The biggest addition to the lighting system was definitely the Environment Lights, implemented as
SphericalDirectionalLight. This feature allows me to illuminate the entire scene using high
dynamic range environment maps, which basically wraps the scene in a 360-degree image. I added support for
both Latitude-Longitude and Light Probe formats. One major issue with this kind of lighting is noise, so to
improve the rendering quality, I implemented importance sampling. Instead of just picking random directions
uniformly when sampling the light, my code uses a cosine-weighted distribution to prioritize directions
closer to the surface normal.
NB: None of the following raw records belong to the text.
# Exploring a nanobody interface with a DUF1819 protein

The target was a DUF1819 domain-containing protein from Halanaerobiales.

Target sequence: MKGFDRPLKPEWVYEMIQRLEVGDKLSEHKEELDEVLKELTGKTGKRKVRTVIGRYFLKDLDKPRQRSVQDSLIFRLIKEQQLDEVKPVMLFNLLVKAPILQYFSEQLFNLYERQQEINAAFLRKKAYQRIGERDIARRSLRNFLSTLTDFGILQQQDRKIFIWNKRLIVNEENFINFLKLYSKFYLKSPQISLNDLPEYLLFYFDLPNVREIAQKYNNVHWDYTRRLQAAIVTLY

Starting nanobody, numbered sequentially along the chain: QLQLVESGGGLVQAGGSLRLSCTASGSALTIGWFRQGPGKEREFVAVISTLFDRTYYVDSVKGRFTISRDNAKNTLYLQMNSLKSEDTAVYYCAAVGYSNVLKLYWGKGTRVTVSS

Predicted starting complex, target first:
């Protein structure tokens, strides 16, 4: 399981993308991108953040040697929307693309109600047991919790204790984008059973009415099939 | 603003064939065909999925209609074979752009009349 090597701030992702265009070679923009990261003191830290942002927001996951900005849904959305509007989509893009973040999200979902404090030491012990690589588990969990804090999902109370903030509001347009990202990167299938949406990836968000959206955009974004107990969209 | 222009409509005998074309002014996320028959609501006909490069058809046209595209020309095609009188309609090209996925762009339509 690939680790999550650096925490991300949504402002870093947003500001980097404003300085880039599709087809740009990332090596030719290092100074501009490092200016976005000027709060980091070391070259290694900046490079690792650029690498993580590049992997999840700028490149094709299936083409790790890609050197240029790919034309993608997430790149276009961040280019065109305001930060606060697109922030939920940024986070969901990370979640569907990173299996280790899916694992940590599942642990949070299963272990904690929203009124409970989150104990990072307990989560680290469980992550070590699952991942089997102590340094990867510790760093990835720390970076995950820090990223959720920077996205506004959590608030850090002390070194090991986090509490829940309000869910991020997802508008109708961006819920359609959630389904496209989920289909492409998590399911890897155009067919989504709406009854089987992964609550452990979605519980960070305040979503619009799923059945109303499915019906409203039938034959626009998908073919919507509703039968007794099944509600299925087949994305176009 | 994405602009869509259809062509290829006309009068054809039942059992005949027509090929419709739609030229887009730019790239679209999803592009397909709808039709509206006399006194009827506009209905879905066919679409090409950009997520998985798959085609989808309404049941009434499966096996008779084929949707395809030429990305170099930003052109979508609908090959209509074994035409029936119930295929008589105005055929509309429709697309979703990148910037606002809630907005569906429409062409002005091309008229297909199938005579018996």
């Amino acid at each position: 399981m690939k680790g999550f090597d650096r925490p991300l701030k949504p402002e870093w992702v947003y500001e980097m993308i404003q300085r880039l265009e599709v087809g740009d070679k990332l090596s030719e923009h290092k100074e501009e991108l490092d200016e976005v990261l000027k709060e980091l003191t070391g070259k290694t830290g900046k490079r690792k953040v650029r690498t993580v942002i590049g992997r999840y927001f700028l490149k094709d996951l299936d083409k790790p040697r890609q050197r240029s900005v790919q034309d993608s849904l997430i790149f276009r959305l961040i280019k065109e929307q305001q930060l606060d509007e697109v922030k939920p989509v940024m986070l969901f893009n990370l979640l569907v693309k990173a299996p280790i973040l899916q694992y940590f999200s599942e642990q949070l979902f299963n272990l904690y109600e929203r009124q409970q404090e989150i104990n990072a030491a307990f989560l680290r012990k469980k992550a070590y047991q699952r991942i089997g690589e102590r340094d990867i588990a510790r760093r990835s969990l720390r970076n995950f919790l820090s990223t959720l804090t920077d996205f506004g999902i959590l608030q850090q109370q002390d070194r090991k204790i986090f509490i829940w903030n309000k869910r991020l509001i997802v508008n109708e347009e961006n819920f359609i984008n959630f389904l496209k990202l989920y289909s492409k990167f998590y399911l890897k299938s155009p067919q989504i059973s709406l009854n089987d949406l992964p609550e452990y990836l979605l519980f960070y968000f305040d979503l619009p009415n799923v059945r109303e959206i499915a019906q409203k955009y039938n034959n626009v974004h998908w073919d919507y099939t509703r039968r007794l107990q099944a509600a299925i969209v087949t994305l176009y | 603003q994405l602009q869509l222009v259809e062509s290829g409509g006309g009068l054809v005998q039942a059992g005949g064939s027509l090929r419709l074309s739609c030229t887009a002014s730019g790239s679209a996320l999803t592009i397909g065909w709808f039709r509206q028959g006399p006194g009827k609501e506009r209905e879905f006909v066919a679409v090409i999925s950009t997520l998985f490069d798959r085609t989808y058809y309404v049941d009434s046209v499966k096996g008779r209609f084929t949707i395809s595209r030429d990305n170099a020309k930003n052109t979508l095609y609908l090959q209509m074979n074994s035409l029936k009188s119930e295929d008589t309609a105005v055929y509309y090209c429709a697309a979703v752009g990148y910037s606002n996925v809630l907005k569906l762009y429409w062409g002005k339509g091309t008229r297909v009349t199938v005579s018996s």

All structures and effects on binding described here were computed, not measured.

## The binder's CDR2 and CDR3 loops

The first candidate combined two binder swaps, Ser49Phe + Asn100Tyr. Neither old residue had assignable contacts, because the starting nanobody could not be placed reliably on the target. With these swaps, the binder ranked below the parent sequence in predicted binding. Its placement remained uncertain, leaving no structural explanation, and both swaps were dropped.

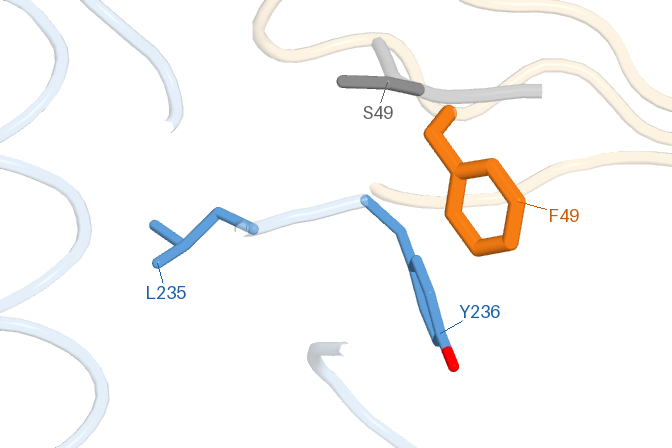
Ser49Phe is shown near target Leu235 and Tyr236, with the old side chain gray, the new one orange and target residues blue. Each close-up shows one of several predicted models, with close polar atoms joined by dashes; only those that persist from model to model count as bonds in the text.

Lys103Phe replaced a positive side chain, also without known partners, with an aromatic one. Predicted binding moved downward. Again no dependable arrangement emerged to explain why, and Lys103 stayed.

This means we send more rays where they matter most. The sampled radiance is
then properly weighted to produce an unbiased lighting estimate. I also updated the ray tracing loop so that
background rays that miss all geometry sample this texture, providing a seamless backdrop that matches the
lighting.
The performance results shown below were measured on a PC with an i5-12400F processor and 16 GB of RAM. The program ran with 12 threads during the rendering phase, SIMD optimization was active, and a uniform grid acceleration structure was used. Since my program does not use the GPU, the GPU hardware is irrelevant. These results were obtained from a single run.
| Scene | Json parse and prepare time (ms) | Render time (ms) |
|---|---|---|
| teapot_roughness.exr | 74 | 1194789 |
| cube_directional.png | 9 | 37 |
| cube_point.png | 5 | 36 |
| cube_point_hdr.exr | 5 | 36 |
| dragon_new_with_spot.png | 517 | 606 |
| dragon_spot_light_msaa.png | 1108 | 4138 |
| empty_environment_latlong.exr | 8 | 6 |
| empty_environment_light_probe.exr | 7 | 6 |
| glass_sphere_env.exr | 38 | 35 |
| head_env_light.exr | 145 | 3109 |
| mirror_sphere_env.exr | 37 | 16 |
| sphere_env_light.exr | 8 | 22808 |
| sphere_point_hdr_texture.exr | 37 | 19 |
| audi-tt-glacier.exr | 1086 | 82784 |
| audi-tt-pisa.exr | 1084 | 84985 |
| VeachAjar.exr | 427 | 4908 |
Overall, I'm pretty happy with the new features, especially the fact that EXR textures work and the tone mapping pipeline is actually functional. It really makes the lighting look way better than the simple clamping we did before. Unfortunately, the tone mapping results don't look correct to me; some colors feel a bit off. I'm planning to dig into this problem and fix it as soon as possible.